Para Nídia Zózimo são necessárias medidas de fundo: “Os internistas não querem ficar em Santa Maria. Não querem ficar a fazer estes bancos na urgência sem rede nenhuma”, diz, explicando que as dificuldades se alastram aos dois serviços de Medicina Interna, com 80 camas cada e onde chega a haver 40 macas nos corredores, dez por setor e onde faltam enfermeiros e assistentes. Uma situação que sobrecarrega os profissionais que continuam no hospital e não garante qualidade. A sobrecarga é também comum no banco, com doentes a permanecerem dias na urgência por não haver vaga para internamento, ficando a cargo das equipas de urgência.

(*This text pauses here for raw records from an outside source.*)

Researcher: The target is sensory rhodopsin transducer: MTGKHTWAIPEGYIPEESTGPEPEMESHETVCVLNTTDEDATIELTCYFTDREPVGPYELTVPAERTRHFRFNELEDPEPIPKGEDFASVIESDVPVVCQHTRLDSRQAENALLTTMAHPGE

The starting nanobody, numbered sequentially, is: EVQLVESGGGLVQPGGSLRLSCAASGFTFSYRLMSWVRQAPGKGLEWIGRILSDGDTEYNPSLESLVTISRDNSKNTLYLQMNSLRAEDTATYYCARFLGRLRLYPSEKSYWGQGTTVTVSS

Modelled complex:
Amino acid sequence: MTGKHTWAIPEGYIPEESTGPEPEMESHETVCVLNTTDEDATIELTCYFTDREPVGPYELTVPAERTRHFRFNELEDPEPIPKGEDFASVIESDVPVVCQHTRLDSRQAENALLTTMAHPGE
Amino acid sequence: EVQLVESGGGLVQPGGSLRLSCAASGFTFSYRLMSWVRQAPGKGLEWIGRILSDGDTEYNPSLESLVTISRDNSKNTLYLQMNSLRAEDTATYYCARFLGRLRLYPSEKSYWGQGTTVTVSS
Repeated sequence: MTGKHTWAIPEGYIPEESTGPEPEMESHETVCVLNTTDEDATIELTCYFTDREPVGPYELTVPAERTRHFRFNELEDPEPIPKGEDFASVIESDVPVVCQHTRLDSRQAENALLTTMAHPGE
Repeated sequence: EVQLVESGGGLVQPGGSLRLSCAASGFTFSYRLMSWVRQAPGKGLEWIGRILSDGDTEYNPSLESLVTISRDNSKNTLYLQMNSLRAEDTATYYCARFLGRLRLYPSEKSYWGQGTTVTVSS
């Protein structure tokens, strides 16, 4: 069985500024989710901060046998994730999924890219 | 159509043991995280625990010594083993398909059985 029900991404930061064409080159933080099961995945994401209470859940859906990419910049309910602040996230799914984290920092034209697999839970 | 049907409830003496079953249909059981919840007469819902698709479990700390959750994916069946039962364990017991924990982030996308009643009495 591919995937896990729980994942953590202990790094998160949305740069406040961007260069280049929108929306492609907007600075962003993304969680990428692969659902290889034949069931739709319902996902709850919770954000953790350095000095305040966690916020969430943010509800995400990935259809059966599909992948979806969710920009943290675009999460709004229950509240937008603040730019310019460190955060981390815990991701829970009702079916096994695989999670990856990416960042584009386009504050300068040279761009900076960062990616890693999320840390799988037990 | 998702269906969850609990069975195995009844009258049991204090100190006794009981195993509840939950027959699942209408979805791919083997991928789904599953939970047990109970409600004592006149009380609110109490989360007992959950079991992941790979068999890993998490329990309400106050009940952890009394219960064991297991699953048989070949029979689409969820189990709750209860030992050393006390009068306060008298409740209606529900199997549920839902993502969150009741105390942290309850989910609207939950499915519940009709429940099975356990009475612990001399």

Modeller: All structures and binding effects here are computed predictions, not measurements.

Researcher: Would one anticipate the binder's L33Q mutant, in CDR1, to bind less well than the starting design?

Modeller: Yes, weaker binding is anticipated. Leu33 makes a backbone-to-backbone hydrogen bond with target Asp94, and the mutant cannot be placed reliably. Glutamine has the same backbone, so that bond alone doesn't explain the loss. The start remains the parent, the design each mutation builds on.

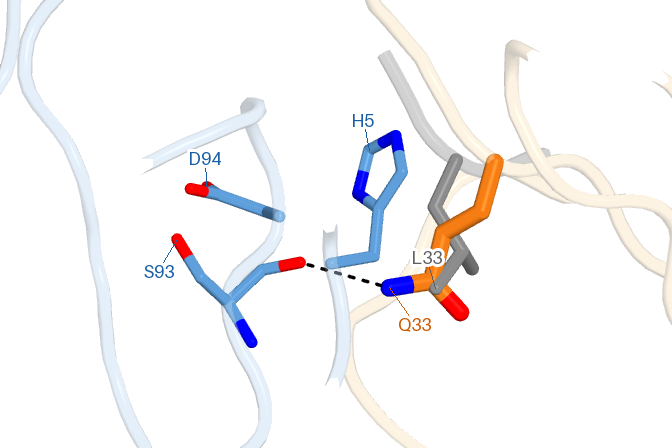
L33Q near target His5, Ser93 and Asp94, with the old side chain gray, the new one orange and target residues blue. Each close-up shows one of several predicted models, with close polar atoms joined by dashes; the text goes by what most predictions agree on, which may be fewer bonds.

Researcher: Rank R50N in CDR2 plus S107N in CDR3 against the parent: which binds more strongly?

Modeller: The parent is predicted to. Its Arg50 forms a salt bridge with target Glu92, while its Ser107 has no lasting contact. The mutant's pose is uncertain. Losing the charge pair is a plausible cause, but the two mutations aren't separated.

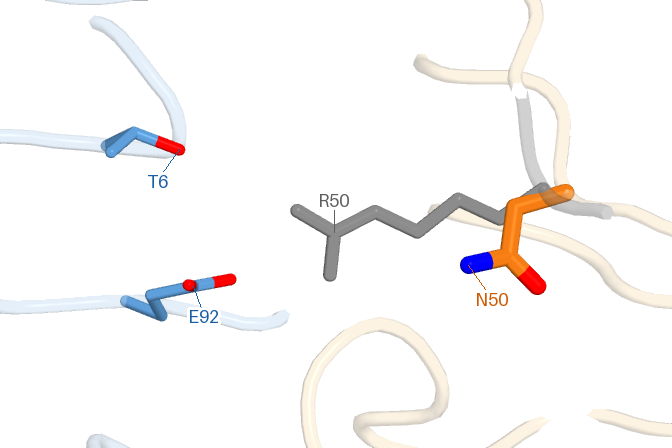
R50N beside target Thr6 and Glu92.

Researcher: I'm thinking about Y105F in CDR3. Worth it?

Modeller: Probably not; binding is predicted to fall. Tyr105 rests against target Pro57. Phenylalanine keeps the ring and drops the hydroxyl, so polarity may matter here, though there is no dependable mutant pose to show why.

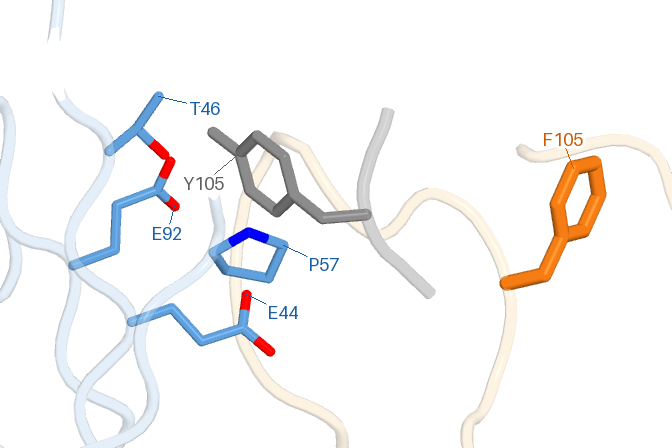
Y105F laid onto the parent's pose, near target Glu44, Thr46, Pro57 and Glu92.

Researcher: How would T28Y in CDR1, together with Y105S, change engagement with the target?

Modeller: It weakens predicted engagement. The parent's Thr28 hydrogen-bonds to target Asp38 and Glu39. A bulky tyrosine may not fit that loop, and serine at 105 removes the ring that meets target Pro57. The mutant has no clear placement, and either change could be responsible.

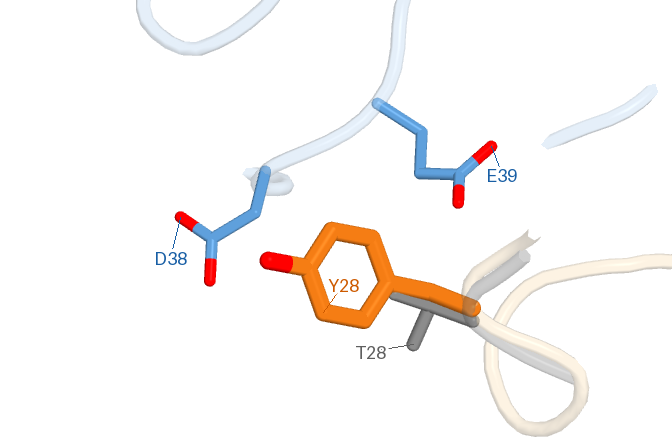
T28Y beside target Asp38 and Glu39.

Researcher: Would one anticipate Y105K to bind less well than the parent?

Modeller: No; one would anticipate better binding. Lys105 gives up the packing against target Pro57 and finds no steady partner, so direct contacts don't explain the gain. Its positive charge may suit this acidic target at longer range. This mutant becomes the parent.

A médica assinala ainda que os médicos tarefeiros são contratados a quatro vezes o valor hora que é pago aos médicos da casa, o que faz com que especialistas que poderiam reforçar a urgência optem por prestações de serviço noutros hospitais. “Um tarefeiro que contratemos ganha mais do que um chefe de equipa. Portanto os médicos preferem ir fazer bancos noutros hospitais, no Beatriz Ângelo, a Vila Franca… São precisos incentivos diferentes”.
Ordem escreve aos diretores Ao i, o bastonário dos Médicos, Miguel Guimarães, considerou “extremamente grave” a situação em Santa Maria. Na semana passada tinham sido os chefes de urgência do Hospital Garcia de Orta a denunciar uma situação de colapso iminente.
Miguel Guimarães reiterou que vai enviar uma carta aos diretores clínicos a alertar para a importância de garantir as “equipas tipo” e a pedir que reportem os casos em que as administrações não tomam medidas. “As pessoas vão ter de dizer se querem qualidade ou não, se querem diminuir a ocorrência de incidentes adversos ou não”, disse o bastonário, defendendo que, também nesta área, é preciso reforçar a fiscalização.